The medical community has been doing this for years — predicting the best course of action, based on family history and genetics. Wall Street too has used sophisticated algorithms to predict future market trends that guide high-risk trading decisions. Even some prison systems use the power of prediction to determine which prisoners should be paroled and which should serve out their full term. And no one can forget the use of predictive analytics in baseball, as shown by Brad Pitt in the movie Moneyball.
Everywhere we look, the concept of “predictive analytics” is taking hold and is now becoming the most powerful tool in marketers’ increasingly sophisticated toolboxes. While the idea of predicting customers’ behavior may seem like something out of the Jetsons-era, it is very much a reality today and is dramatically shaping the way marketers engage with their customers. This can be seen in something as seemingly ordinary as Netflix predicting which movies I may like based on what I have watched, or as advanced as Target predicting which of its customers are likely to be pregnant.
It’s no secret that brands have been collecting heaps of data on their customers in order to create robust profiles and personalized customer experiences. User profiles allow marketers to segment their audience on the simplest level by: geography, basic demographics and purchase history. Apart from actual sales and general profile data though, marketers – and their data scientists — are now analyzing things like social behavior, the stickiness of certain emails and promotional campaigns, and website activity to build living profiles. Each piece of customer data allows for advanced customer segmentation and goes into the statistical equation that predicts how likely action or inaction is.
By using sophisticated algorithms based on the results of historical and real-time campaigns, marketers can now predict with a high percentage accuracy things like:
- Who will purchase?
- How much are they willing to spend?
- What is the predicted lifetime value (LTV) of new customers?
- What is a customer’s propensity to buy?
- What is a customer’s propensity to engage?
- Who will become a brand advocate and share about their experience on social media channels?
- Who is likely to abandon for a competitor?
- Which offer will resonate most with certain audience segments?

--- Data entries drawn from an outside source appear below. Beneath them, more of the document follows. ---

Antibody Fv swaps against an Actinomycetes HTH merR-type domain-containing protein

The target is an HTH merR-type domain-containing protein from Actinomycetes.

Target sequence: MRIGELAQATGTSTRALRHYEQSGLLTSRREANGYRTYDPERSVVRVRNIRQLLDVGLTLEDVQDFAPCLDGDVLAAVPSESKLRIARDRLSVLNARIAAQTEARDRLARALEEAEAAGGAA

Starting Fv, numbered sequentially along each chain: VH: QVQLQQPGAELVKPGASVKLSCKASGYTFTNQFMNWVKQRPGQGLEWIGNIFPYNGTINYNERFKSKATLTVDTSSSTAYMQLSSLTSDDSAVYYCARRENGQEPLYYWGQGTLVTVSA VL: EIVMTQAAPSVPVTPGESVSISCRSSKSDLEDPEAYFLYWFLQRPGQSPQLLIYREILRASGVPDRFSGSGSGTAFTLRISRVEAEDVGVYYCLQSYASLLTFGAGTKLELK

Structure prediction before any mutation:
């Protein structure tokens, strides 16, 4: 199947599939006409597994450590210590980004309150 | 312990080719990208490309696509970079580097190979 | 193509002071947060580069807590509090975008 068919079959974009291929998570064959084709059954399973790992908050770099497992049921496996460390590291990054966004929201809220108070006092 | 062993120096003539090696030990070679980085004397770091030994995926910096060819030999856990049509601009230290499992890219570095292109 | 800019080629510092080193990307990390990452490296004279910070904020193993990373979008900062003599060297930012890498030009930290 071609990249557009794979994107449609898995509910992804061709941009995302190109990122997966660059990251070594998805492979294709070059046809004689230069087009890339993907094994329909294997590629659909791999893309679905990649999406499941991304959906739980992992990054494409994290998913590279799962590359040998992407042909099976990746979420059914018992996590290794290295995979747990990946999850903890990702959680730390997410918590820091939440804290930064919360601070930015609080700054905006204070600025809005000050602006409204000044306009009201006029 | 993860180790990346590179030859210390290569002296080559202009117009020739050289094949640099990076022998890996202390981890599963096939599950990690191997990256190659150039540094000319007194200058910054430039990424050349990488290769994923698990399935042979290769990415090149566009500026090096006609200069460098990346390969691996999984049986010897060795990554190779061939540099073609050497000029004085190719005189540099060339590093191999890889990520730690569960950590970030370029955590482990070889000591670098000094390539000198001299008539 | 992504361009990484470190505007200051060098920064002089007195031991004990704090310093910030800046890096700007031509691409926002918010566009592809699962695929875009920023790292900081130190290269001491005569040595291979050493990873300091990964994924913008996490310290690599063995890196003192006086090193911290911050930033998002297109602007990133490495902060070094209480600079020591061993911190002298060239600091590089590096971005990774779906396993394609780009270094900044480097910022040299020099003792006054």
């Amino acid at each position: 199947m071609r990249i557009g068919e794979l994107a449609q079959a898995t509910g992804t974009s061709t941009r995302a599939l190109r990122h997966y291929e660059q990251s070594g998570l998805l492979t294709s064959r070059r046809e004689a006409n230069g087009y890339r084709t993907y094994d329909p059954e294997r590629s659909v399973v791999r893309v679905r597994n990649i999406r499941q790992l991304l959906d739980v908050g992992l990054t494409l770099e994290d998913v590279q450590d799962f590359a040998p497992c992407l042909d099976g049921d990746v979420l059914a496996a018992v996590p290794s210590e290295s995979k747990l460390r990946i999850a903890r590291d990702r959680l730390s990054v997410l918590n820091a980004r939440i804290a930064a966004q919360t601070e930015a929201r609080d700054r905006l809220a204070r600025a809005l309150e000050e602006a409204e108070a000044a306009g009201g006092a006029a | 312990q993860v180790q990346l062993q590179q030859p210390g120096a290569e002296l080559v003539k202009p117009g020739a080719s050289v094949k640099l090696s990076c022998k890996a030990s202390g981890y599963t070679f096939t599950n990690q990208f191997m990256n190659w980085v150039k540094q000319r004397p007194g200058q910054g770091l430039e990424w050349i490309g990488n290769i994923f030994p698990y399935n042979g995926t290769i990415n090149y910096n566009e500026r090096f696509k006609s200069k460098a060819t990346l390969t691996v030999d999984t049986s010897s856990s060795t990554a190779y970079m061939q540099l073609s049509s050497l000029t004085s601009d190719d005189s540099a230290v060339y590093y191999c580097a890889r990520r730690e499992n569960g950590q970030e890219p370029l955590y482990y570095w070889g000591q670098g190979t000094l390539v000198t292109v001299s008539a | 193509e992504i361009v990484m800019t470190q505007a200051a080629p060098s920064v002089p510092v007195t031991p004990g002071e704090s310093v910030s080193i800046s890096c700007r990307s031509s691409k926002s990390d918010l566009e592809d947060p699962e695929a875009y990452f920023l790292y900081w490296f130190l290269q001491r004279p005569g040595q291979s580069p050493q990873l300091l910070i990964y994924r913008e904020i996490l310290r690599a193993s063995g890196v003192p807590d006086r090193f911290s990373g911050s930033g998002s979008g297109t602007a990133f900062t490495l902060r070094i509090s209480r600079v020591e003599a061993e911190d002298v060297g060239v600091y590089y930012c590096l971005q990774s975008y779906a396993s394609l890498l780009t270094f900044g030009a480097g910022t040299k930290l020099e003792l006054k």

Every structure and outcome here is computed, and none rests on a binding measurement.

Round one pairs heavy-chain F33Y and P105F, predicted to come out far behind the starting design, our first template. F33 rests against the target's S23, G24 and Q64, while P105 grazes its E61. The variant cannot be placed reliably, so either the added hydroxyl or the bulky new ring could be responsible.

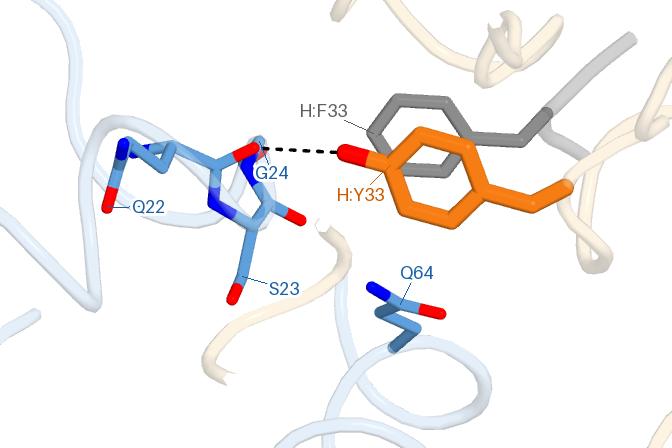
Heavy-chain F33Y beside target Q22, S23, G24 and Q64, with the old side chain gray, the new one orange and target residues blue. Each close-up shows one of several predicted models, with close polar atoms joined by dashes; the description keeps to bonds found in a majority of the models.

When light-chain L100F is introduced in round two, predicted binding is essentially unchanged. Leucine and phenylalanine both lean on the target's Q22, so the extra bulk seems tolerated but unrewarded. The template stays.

By understanding this, marketers can better allocate resources to target specific groups and, with the most compelling message, drive the most profitable relationship. By harnessing predictive analytics, brands can also understand which customers are worth pursuing and “courting,” and which will not pay off in the long run. As marketing budgets continue to be stretched, this power of prediction will be incredibly essential.
Mobile has changed the ‘digital touchpoint’ landscape. Predictive analytics solutions would not have been as powerful pre-mobile, as the always-addressable customer did not exist. Now, brands need to discover the winning combinations of who to target, when to do it, with what type of message, on what channel – and how to react quickly if the outcome is not as predicted.